I first planned to describe this case in April, but was pre-empted by the draconian reporting restrictions on family cases, which, for reasons that will become tragically clear, have now been partly lifted.
The story began in April 2007 when “Mr Smith”, as I must call him, had a visit from the RSPCA over the dog-breeding business he ran from the family home. He had docked the tails of five newborn puppies – a procedure that had become illegal two days beforehand. Unaware of this, he promised in future to obey the new law.
Three days later, however, at nine o’clock in the morning, two RSPCA officials returned, accompanied in cars and riot vans by 18 policemen, who had apparently been tipped off, quite wrongly, that Mr Smith had guns in the house.
Armed with pepper spray, they ransacked the house, looking for the nonexistent guns. The dogs, released from their kennels, also rampaged through the house. When Mr Smith and his wife, who was three months pregnant, volubly protested at what was happening, they were forcibly arrested in front of their screaming five-year-old daughter “Jenny” and taken away. Two hours later, with the house in a shambles – the dogs having strewn the rabbit entrails meant for their dinner across the floor – social workers arrived to remove the crying child.

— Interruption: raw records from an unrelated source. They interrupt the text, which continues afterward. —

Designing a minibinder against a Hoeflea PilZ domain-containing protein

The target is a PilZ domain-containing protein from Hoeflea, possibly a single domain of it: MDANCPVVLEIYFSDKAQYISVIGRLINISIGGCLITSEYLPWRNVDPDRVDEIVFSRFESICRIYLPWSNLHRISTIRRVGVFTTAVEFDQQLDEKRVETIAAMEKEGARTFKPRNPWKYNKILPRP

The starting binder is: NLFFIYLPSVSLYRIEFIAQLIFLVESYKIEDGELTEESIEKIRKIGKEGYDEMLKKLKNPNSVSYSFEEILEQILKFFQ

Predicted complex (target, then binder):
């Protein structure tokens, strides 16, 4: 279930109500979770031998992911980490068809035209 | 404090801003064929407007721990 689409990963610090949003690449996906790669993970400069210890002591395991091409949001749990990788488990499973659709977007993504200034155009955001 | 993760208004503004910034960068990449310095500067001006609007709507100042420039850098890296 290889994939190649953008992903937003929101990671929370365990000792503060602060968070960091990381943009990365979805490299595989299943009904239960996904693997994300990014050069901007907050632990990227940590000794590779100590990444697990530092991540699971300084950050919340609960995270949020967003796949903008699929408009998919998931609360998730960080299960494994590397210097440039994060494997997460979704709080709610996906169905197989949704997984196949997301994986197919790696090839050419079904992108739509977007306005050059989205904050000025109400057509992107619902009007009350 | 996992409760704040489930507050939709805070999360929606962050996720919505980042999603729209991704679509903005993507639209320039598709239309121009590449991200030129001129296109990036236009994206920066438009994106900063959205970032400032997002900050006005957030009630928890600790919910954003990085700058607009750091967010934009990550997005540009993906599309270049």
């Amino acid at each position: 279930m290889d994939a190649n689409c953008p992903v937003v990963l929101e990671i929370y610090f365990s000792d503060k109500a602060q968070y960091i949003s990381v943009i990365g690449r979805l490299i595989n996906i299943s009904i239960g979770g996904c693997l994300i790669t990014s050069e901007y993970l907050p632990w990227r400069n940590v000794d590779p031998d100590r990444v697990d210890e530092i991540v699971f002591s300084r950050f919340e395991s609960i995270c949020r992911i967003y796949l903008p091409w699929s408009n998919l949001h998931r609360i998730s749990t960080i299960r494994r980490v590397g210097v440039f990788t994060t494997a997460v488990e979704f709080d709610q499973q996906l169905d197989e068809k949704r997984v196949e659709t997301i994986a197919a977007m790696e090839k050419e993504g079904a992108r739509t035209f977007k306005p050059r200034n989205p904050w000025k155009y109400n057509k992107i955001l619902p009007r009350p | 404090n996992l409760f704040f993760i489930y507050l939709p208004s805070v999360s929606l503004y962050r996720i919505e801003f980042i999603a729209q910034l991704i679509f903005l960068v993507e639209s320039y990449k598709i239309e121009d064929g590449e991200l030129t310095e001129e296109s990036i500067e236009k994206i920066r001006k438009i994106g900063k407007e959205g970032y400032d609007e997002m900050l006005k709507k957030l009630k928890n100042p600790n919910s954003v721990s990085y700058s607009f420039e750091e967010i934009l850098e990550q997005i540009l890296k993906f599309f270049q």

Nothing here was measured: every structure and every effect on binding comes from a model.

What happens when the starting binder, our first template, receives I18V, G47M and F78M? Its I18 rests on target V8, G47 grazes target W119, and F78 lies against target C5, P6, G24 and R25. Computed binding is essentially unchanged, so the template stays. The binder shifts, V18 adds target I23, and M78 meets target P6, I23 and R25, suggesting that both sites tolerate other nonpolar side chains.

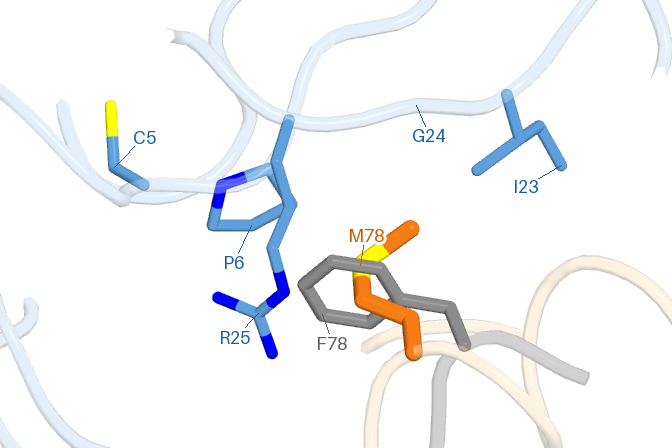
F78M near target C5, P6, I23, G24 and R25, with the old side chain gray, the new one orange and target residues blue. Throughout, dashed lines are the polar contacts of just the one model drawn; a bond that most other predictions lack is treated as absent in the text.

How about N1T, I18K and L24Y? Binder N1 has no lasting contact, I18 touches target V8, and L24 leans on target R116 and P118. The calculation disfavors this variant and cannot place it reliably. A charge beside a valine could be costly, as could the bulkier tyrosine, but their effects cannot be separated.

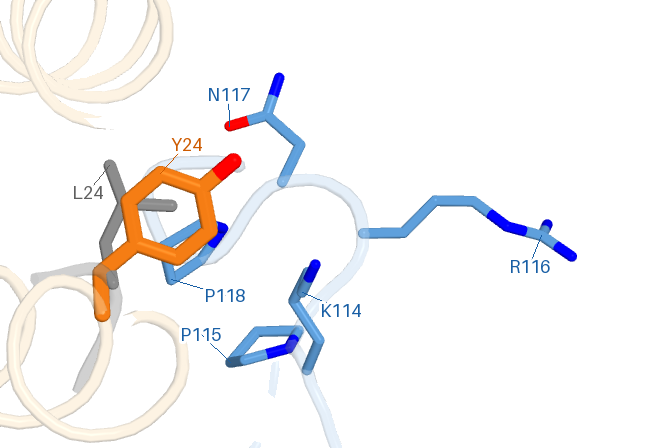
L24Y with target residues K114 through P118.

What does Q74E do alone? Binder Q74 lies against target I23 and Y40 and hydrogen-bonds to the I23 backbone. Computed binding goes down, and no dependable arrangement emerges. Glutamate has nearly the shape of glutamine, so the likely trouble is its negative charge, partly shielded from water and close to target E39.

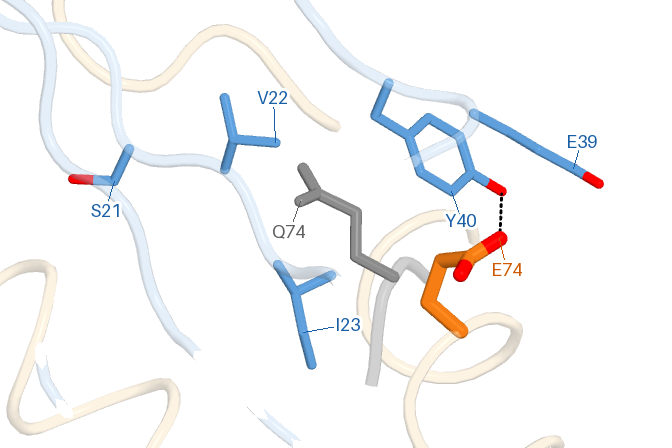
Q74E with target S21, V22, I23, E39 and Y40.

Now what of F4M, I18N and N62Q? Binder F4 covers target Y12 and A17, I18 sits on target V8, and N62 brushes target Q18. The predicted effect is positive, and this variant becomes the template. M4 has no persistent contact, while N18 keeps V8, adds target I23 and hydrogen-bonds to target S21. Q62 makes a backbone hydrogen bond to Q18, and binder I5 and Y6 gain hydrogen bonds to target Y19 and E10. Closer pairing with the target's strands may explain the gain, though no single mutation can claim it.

Held for hours in a police cell, Mrs Smith had a miscarriage. When she was finally set free, she returned home that evening to find her daughter gone. It was the beginning of a barely comprehensible nightmare.
Her husband was charged with various offences connected with the dogs, including the tail‑docking, but was eventually given a conditional discharge by a judge who accepted that he was “an animal lover” who had not been cruel to his dogs.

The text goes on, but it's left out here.